Using the records that appear below, write out exactly the lines from the one with "Glu70Asp near the target's Thr131 and Lys148." through the one with "Student: In the", keeping both end lines.

---

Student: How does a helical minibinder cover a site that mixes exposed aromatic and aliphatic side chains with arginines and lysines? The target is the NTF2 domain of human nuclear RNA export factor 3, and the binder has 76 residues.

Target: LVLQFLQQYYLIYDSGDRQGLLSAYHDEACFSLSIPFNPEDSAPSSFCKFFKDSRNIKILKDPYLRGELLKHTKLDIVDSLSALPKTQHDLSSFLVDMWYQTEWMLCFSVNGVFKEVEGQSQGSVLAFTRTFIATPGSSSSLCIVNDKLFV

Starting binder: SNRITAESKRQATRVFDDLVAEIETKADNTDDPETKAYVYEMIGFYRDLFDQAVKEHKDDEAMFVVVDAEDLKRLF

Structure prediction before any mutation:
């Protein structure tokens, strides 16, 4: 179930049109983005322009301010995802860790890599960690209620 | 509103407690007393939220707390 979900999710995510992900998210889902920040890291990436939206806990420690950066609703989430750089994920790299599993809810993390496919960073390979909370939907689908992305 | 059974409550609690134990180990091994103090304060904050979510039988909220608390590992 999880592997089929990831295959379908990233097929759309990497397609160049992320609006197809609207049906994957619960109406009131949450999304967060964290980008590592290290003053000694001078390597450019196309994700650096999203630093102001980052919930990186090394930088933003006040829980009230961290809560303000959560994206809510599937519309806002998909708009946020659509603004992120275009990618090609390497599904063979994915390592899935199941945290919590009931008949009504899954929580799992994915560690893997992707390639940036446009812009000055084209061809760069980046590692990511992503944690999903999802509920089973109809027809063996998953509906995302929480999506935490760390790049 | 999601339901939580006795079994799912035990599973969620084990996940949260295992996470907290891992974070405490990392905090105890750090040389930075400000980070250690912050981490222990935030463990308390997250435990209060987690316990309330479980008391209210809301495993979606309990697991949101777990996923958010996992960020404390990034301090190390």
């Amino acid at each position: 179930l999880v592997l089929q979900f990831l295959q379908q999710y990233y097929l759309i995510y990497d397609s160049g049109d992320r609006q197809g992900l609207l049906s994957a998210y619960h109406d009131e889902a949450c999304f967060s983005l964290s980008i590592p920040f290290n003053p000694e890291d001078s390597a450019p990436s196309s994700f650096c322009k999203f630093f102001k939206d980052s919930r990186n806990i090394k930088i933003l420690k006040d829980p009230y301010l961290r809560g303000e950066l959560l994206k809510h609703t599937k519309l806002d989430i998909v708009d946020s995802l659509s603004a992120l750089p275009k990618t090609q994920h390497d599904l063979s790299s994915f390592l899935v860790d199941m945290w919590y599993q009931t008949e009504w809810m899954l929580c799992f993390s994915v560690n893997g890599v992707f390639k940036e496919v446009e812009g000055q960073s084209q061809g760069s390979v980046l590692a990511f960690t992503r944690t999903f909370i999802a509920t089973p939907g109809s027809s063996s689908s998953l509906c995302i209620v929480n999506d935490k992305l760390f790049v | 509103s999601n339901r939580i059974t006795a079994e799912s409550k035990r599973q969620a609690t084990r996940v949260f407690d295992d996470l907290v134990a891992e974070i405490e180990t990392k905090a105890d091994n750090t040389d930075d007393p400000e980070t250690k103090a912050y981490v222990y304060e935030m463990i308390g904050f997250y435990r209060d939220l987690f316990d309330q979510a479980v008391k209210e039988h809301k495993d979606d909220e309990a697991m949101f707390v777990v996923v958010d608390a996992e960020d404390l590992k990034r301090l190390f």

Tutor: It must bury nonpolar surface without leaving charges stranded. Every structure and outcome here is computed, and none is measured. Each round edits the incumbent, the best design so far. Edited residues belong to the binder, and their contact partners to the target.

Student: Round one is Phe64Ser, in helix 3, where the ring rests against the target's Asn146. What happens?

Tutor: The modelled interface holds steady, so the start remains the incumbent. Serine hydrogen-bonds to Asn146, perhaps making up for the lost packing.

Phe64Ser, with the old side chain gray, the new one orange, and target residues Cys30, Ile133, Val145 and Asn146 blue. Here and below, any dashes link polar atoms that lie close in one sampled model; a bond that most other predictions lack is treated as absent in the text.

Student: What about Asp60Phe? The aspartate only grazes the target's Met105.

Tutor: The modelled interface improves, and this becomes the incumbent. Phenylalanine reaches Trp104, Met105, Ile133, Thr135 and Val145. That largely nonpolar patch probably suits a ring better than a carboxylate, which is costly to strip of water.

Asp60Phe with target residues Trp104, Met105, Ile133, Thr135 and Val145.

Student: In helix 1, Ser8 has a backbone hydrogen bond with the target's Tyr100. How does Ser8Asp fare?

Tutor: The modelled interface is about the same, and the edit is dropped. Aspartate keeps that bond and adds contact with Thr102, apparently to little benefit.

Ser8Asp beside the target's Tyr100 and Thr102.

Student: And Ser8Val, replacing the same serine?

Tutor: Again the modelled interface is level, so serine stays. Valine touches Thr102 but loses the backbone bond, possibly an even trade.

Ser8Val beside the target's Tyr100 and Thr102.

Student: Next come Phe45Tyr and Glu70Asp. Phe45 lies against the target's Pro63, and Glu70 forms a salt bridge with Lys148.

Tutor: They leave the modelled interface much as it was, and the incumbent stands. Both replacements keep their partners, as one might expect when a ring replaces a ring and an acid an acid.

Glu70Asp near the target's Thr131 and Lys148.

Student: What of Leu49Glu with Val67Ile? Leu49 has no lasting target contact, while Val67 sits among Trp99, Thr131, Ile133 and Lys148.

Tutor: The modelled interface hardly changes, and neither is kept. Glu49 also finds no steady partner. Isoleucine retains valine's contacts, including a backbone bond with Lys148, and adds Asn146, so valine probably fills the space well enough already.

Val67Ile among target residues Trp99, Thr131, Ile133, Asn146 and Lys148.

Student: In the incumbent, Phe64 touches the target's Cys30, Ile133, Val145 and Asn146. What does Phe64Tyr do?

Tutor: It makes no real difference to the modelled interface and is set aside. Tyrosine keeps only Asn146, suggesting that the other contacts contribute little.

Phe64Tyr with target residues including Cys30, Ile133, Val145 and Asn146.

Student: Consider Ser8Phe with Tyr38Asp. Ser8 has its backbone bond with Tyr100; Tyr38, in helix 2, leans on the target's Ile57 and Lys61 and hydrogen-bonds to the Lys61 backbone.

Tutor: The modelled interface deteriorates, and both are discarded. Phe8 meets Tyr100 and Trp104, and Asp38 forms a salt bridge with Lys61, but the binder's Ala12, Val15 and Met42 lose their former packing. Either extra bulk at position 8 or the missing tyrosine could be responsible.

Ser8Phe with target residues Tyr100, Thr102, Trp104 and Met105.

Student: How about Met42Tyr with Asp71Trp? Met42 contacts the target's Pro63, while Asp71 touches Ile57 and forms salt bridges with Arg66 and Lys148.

---

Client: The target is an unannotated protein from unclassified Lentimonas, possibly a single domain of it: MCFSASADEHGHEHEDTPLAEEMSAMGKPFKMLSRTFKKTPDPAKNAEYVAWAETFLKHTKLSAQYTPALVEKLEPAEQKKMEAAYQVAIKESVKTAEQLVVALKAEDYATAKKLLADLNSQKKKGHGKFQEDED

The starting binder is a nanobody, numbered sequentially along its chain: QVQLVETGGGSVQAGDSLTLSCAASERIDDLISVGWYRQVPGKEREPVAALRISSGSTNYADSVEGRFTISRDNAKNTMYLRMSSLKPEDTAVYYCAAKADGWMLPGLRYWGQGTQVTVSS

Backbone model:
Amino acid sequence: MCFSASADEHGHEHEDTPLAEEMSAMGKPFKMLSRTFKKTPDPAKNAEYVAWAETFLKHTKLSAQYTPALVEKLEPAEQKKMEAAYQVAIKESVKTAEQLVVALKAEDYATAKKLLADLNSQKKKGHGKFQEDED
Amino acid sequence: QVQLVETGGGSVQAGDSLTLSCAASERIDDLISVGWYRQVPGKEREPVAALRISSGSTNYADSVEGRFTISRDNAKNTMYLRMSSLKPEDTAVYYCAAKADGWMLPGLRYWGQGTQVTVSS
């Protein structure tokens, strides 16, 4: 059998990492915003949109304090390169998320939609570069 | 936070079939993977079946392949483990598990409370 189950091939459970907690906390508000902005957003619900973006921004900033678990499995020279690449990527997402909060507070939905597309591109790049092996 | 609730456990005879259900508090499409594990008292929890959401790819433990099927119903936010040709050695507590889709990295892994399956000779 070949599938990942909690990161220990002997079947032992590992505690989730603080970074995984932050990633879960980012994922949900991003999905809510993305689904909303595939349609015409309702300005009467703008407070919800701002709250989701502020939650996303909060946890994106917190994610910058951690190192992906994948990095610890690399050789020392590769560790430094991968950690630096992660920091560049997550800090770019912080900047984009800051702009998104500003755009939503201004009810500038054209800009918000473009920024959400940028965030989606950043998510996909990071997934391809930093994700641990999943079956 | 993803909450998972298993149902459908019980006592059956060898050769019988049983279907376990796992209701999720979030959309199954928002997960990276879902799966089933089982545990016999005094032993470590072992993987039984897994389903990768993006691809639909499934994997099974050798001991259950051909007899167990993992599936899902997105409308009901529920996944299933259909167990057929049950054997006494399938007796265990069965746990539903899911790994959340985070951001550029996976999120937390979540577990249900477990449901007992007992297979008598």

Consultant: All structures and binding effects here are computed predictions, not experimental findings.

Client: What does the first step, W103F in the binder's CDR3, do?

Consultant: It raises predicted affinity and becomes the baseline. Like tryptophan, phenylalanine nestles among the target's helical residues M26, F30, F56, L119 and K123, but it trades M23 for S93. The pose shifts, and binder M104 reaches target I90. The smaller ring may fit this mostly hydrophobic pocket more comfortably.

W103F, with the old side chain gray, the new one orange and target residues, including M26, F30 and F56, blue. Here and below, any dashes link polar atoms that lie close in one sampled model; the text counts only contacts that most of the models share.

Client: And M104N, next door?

---

| Response for this exercise |
Glu70Asp near the target's Thr131 and Lys148.

Student: What of Leu49Glu with Val67Ile? Leu49 has no lasting target contact, while Val67 sits among Trp99, Thr131, Ile133 and Lys148.

Tutor: The modelled interface hardly changes, and neither is kept. Glu49 also finds no steady partner. Isoleucine retains valine's contacts, including a backbone bond with Lys148, and adds Asn146, so valine probably fills the space well enough already.

Val67Ile among target residues Trp99, Thr131, Ile133, Asn146 and Lys148.

Student: In the incumbent, Phe64 touches the target's Cys30, Ile133, Val145 and Asn146. What does Phe64Tyr do?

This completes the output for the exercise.